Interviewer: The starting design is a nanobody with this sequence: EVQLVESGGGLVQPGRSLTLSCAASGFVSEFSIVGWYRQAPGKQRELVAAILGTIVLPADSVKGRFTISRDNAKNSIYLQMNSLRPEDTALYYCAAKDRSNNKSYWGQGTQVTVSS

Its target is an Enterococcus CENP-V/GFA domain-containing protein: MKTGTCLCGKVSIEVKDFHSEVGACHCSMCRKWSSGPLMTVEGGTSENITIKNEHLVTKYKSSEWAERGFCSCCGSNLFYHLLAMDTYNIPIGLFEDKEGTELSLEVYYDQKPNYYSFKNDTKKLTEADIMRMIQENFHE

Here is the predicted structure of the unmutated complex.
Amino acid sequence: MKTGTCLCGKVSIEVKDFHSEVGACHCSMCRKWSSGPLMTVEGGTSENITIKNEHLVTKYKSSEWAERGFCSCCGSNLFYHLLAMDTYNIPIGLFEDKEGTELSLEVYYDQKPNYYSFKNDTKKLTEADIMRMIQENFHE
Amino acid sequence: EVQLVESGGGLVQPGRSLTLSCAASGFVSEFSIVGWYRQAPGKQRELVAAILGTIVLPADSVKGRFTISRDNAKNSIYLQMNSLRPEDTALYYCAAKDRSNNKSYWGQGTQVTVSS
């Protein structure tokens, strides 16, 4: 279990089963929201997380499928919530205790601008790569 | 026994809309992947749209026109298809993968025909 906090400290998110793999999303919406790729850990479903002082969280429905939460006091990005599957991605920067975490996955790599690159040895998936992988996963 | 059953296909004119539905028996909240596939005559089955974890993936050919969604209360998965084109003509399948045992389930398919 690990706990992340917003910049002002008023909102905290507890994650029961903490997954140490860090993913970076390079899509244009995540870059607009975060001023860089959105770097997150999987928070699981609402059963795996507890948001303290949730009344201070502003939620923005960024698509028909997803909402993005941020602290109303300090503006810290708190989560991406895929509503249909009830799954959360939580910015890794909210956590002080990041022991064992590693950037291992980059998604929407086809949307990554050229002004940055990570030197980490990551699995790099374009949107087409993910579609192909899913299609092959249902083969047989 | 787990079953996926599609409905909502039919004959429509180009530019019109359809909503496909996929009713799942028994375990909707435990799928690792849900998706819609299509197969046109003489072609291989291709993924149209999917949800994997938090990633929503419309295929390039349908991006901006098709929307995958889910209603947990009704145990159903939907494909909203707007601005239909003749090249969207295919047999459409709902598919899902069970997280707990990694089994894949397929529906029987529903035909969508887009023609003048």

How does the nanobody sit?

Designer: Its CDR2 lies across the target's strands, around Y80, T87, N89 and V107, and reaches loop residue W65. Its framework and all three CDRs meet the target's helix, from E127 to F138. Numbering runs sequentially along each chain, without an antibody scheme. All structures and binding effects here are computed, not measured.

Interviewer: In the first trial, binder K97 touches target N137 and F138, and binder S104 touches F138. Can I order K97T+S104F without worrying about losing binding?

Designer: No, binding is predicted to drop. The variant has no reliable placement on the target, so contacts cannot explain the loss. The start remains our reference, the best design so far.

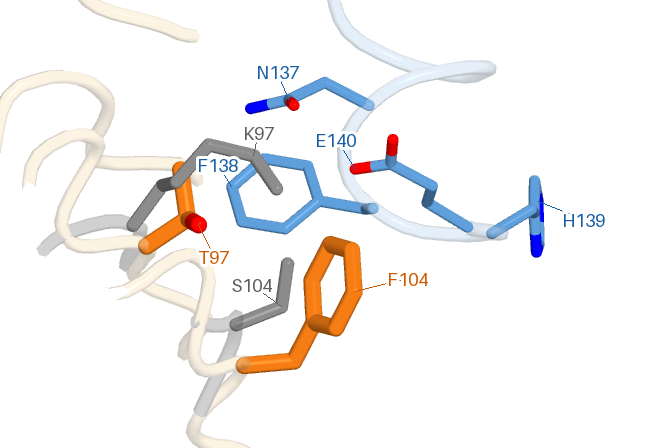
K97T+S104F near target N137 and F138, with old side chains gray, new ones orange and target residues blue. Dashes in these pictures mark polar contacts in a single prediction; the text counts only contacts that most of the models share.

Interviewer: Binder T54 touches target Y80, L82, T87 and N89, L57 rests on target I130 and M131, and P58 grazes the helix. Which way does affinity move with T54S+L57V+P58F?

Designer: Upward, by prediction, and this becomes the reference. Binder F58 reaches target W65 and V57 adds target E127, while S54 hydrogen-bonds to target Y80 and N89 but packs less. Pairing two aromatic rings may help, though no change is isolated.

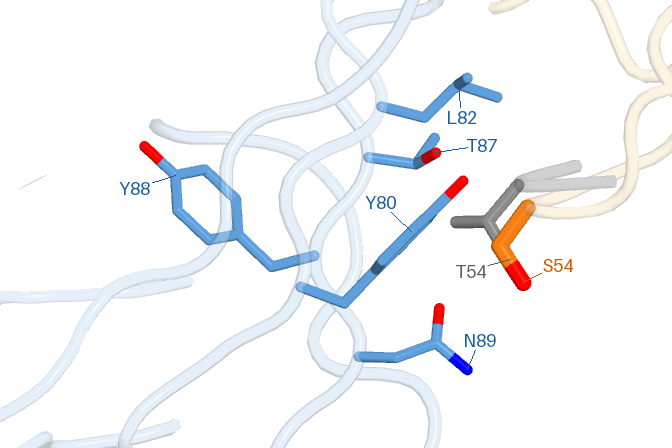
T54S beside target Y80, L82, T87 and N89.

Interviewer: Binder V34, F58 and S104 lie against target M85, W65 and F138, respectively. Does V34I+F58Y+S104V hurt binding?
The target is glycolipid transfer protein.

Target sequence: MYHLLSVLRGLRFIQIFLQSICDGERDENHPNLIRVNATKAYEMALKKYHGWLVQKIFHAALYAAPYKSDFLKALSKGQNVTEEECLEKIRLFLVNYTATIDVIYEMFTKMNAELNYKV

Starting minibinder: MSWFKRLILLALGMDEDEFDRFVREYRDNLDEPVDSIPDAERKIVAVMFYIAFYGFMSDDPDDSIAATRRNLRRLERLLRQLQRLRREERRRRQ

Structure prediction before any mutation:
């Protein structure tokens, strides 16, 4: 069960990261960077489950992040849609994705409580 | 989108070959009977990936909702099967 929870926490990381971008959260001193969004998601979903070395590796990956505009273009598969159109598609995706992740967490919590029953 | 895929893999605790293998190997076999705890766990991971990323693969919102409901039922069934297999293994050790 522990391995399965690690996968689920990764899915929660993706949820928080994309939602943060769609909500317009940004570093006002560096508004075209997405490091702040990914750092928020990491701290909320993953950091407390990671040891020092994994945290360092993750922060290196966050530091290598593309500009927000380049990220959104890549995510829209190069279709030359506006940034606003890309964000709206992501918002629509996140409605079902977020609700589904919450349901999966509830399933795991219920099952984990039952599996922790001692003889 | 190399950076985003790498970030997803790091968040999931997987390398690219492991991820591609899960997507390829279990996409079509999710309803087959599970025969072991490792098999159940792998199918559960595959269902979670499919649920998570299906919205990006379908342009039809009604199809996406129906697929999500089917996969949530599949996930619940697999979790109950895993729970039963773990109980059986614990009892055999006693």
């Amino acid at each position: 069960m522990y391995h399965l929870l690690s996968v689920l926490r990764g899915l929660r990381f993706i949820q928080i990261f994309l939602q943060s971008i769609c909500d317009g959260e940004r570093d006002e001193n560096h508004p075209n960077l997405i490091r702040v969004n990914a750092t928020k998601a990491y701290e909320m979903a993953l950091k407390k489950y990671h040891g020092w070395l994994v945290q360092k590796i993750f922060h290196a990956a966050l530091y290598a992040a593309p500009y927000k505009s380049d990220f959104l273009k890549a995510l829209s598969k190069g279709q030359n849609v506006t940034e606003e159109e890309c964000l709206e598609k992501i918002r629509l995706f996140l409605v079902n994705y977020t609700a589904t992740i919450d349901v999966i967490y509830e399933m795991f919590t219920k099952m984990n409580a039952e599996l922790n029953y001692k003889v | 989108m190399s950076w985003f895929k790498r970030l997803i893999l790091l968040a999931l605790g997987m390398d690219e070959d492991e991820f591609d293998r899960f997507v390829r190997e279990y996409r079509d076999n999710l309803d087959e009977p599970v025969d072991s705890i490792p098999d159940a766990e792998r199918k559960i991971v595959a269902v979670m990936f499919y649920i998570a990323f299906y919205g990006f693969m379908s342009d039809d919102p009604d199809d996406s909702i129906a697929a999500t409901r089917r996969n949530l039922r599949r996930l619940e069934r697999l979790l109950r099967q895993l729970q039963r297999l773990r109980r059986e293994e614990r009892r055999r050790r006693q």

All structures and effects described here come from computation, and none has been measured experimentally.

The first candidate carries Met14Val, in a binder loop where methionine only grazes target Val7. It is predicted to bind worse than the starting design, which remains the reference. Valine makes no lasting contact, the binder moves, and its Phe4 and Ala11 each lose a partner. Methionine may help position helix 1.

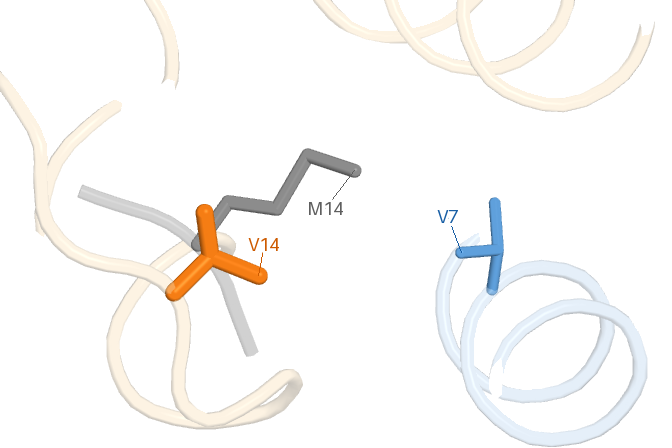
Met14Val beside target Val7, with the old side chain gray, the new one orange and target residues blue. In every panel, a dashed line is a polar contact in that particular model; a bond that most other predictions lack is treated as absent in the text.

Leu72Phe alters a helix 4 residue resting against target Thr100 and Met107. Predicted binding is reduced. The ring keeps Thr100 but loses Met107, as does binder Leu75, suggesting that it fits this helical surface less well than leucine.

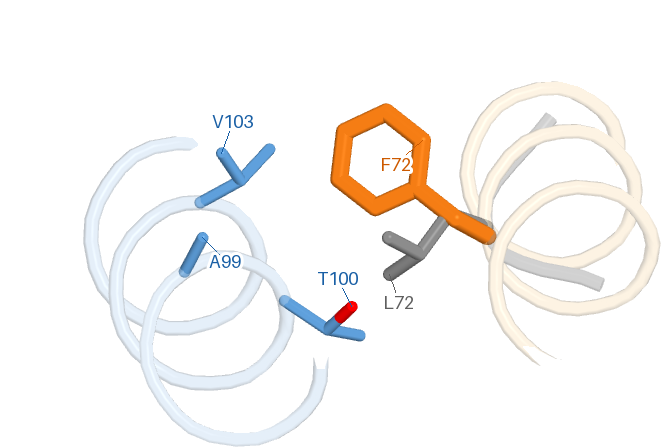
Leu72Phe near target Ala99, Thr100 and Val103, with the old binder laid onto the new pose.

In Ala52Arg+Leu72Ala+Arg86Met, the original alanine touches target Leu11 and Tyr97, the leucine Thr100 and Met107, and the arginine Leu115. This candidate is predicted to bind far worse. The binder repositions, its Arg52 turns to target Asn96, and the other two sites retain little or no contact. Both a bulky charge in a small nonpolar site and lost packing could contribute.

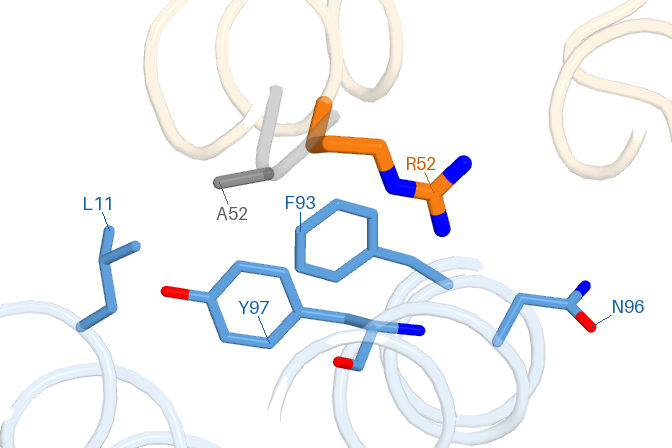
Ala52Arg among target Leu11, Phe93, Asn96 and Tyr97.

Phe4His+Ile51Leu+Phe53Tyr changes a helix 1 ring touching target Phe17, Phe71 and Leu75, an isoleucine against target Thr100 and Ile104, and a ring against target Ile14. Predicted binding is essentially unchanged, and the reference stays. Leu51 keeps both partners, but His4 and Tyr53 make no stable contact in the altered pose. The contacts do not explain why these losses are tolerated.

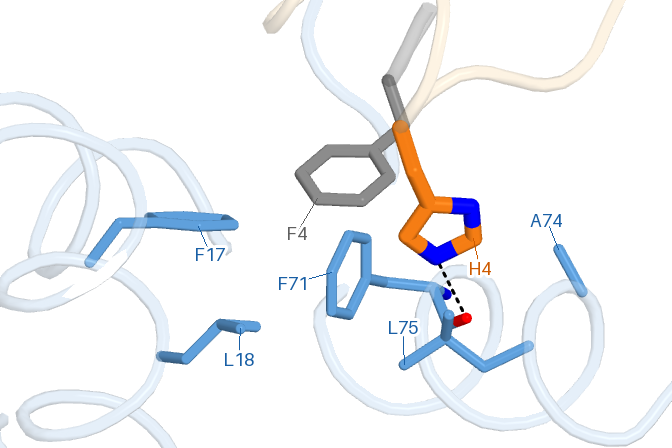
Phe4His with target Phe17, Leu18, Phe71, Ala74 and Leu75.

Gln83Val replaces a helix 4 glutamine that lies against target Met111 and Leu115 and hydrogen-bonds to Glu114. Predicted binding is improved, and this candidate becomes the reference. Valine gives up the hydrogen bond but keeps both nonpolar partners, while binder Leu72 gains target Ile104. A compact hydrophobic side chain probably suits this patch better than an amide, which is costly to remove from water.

______________________________

> _TASK STATEMENT_
The required answer is the exact run of lines above starting at the line with "T54S beside target Y80, L82, T87 and N89." and ending at the line with "16, 4: 069960990261960077489950992040849609994705409580", with both ends present.

> _ANSWER BELOW_
T54S beside target Y80, L82, T87 and N89.

Interviewer: Binder V34, F58 and S104 lie against target M85, W65 and F138, respectively. Does V34I+F58Y+S104V hurt binding?
The target is glycolipid transfer protein.

Target sequence: MYHLLSVLRGLRFIQIFLQSICDGERDENHPNLIRVNATKAYEMALKKYHGWLVQKIFHAALYAAPYKSDFLKALSKGQNVTEEECLEKIRLFLVNYTATIDVIYEMFTKMNAELNYKV

Starting minibinder: MSWFKRLILLALGMDEDEFDRFVREYRDNLDEPVDSIPDAERKIVAVMFYIAFYGFMSDDPDDSIAATRRNLRRLERLLRQLQRLRREERRRRQ

Structure prediction before any mutation:
């Protein structure tokens, strides 16, 4: 069960990261960077489950992040849609994705409580 | 989108070959009977990936909702099967 929870926490990381971008959260001193969004998601979903070395590796990956505009273009598969159109598609995706992740967490919590029953 | 895929893999605790293998190997076999705890766990991971990323693969919102409901039922069934297999293994050790 522990391995399965690690996968689920990764899915929660993706949820928080994309939602943060769609909500317009940004570093006002560096508004075209997405490091702040990914750092928020990491701290909320993953950091407390990671040891020092994994945290360092993750922060290196966050530091290598593309500009927000380049990220959104890549995510829209190069279709030359506006940034606003890309964000709206992501918002629509996140409605079902977020609700589904919450349901999966509830399933795991219920099952984990039952599996922790001692003889 | 190399950076985003790498970030997803790091968040999931997987390398690219492991991820591609899960997507390829279990996409079509999710309803087959599970025969072991490792098999159940792998199918559960595959269902979670499919649920998570299906919205990006379908342009039809009604199809996406129906697929999500089917996969949530599949996930619940697999979790109950895993729970039963773990109980059986614990009892055999006693």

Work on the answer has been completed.